她那时真的觉得他可能是有钱烧的吧,在她为了去港城生活的费用发愁,没日没夜的想办法赚钱攒钱的时候,徐知礼已经可以随随便便用钱砸人了。
从一开始,他们根本就不是一个世界的人。
“够了的,如您所愿,以后我不会再出现在您面前,更不会再纠缠……”
他们之间终究连个体面的告别都没有,似乎一切都是因钱而起,也都因钱结束。
到最后,祝沅自己也开始怀疑了,她究竟是不是因为钱才接近他,可能是的吧,毕竟到港城的花销很大,而且不是一朝一夕,那时的她也的确很缺钱。
航班的前一天晚上,祝沅发了条仅一人可见的朋友圈。
文字是:再见了,这座城市!
两张配图:那天的落日照片、带有航空班次和时间的机票截图。
说是再见,其实只有她清楚,他们之间大概率是再也不见。
但她还是不死心,会期待地想如果他看见了,知道了她要离开这里的消息,会不会心软来见她最后一面?
她多希望在离开桦城的最后一天,还能见到他。
哪怕他只是人到场,远远地站着看她,不同她讲话也没关系。至少这样,也算正式告别过。
她离开这里,就没什么遗憾了……
可那一天她早早到了机场,等了很久,却始终没能见到他的身影。
由满怀期望到落寞失意,直到最后的登机时刻,他也没有来。
道别的话语没能说出口,她在心里同他道别:不会再见了,徐知礼……
——
“你离开桦城那天,我故意没去……”徐知礼病恹恹地窝在床上,想起三年前的事忍不住又想要生闷气。

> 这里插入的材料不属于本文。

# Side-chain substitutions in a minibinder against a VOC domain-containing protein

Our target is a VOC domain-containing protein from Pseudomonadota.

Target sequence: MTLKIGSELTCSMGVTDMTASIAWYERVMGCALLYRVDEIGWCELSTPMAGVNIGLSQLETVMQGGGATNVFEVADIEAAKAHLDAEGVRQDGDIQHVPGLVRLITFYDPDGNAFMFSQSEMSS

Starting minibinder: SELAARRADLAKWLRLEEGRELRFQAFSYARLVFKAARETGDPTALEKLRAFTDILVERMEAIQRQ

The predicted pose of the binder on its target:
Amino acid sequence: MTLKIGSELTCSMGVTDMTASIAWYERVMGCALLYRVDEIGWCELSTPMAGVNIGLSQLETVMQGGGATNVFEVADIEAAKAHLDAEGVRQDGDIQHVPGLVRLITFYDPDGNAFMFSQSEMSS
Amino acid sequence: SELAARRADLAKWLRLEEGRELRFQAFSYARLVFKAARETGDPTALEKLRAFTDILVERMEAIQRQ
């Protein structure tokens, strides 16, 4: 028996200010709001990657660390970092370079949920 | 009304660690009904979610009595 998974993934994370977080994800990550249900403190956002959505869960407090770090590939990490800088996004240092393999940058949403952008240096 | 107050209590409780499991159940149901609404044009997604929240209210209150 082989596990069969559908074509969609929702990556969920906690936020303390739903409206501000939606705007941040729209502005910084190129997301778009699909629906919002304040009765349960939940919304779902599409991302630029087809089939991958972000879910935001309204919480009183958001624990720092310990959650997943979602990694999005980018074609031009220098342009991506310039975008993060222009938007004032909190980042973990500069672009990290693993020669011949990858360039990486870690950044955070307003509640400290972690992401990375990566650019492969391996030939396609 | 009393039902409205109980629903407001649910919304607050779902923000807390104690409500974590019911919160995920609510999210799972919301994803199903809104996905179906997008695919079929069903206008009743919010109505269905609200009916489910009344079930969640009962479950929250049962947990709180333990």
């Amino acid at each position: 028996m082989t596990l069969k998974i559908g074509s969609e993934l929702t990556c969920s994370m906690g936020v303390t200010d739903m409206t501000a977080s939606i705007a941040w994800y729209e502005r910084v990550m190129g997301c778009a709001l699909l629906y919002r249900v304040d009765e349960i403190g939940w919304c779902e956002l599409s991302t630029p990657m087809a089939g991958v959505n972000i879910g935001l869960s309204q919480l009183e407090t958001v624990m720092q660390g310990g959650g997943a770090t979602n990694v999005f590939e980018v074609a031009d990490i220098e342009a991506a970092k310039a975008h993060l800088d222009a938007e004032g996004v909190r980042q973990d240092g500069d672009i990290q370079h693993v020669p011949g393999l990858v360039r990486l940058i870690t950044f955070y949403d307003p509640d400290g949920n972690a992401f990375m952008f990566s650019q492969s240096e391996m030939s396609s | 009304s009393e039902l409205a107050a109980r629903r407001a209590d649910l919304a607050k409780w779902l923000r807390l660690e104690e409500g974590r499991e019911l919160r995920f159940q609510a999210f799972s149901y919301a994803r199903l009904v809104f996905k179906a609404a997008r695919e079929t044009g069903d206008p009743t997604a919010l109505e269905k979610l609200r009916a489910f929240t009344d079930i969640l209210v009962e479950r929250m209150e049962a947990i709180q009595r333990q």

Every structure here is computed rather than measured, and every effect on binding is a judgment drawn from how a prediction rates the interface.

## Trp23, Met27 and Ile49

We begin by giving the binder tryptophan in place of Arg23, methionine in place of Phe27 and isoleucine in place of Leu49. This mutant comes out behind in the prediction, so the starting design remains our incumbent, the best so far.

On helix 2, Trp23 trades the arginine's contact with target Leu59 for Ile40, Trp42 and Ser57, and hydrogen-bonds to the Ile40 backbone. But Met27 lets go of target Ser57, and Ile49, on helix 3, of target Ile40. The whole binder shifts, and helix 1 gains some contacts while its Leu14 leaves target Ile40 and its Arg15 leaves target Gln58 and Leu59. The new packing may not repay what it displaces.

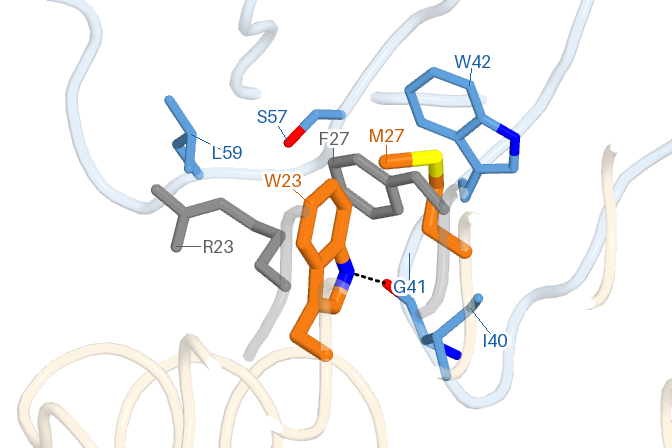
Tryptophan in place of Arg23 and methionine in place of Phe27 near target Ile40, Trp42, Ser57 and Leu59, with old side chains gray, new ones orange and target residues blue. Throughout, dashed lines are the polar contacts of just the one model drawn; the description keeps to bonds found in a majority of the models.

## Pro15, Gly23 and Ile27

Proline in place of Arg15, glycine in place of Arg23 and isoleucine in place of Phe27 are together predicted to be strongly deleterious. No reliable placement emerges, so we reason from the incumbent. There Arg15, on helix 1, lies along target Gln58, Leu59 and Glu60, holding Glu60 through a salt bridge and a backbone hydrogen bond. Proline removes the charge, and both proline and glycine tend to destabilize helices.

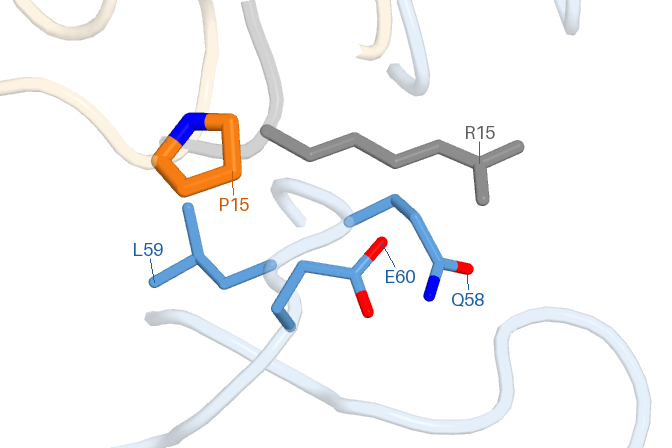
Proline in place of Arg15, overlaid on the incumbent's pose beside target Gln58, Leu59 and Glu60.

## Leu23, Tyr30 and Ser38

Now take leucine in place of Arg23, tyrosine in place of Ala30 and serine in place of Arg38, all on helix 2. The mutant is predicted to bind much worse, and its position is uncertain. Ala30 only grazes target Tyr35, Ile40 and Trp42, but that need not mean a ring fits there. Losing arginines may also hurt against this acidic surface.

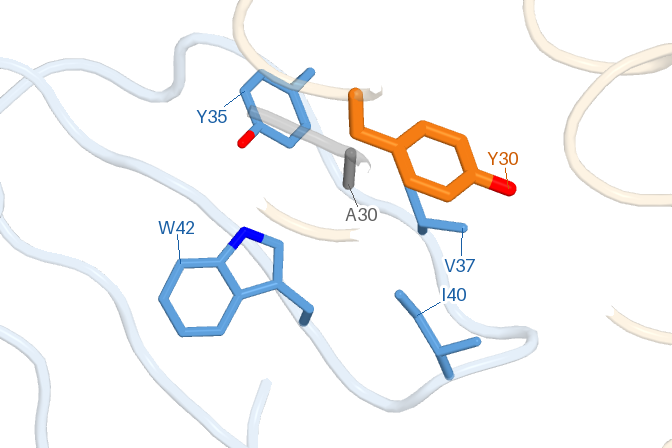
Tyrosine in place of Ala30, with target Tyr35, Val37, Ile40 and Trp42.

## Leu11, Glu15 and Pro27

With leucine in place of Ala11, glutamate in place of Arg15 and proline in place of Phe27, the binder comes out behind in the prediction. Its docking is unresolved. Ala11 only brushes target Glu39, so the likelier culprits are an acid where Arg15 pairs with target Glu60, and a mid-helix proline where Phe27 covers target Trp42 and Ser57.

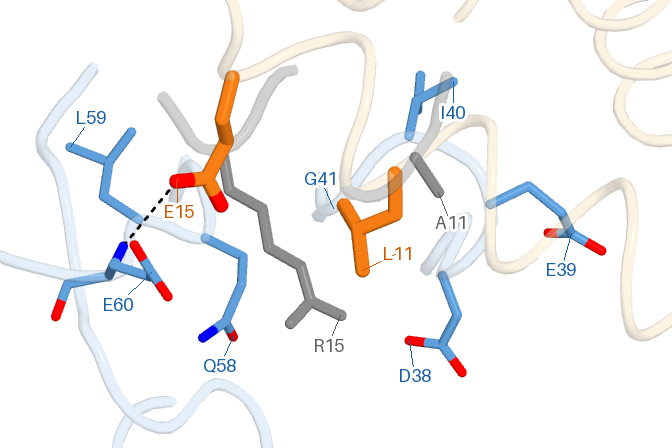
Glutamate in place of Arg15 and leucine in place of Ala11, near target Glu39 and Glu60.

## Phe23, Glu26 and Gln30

但不趁着今天讲清楚,下次再提,不知道要到什么时候了。
他们之间当年没能说出口的话,始终像块石头似的压在他心里。
徐知礼解释:“因为当时觉得你实在可恶……”
祝沅想,这算是恶人先告状吗?是谁绝情到见她最后一面都不肯?
“明明主动来招惹的是你,可到最后你又一声不吭的离开。我这里是你想来就来,想走就走的地方吗?”
祝沅也不知道他有什么可生气的,难道当时要她不要纠缠的不是他吗?
她如了他的愿,怎么反倒不满了,甚至还觉得她可恶。
秉着不得罪老板的想法,祝沅窝囊地主动认错:“对对对,都是我的错,我好歹该给您发个消息讲一声,一声不吭就走实在太不礼貌了……”
她不认错还好,认完错徐知礼就更气了。
“别装傻,明明知道我是什么意思。”
那时候的事,谁对谁错难以计较,立场不同,各为己利,站在各自的立场上看或许谁都没错。
所以她不想提起以前的事,真要讲个清楚明白,那些短暂的美好都会改头换面,变得面目可憎。
今天徐知礼病着,顾不上想那么多,由着性子提起往事,但提就提了,祝沅给他递了台阶,想要翻篇,可他却不接。
祝沅叹了叹气,讲:“徐总,我想着以前的事过去也就过去了,我不在意,您也没必要介意。可您今天非要说清楚讲明白……那好,我们聊一聊。
不过仅限今天在这里,您要还想我继续在您身边工作,等您病好了,我们就都把这件事忘了,以后谁也别提,我还是您的特助,您也还是我老板。仅此而已。”
对徐知礼而言过去的事并不是非要提起,他只是想把误会解释清楚。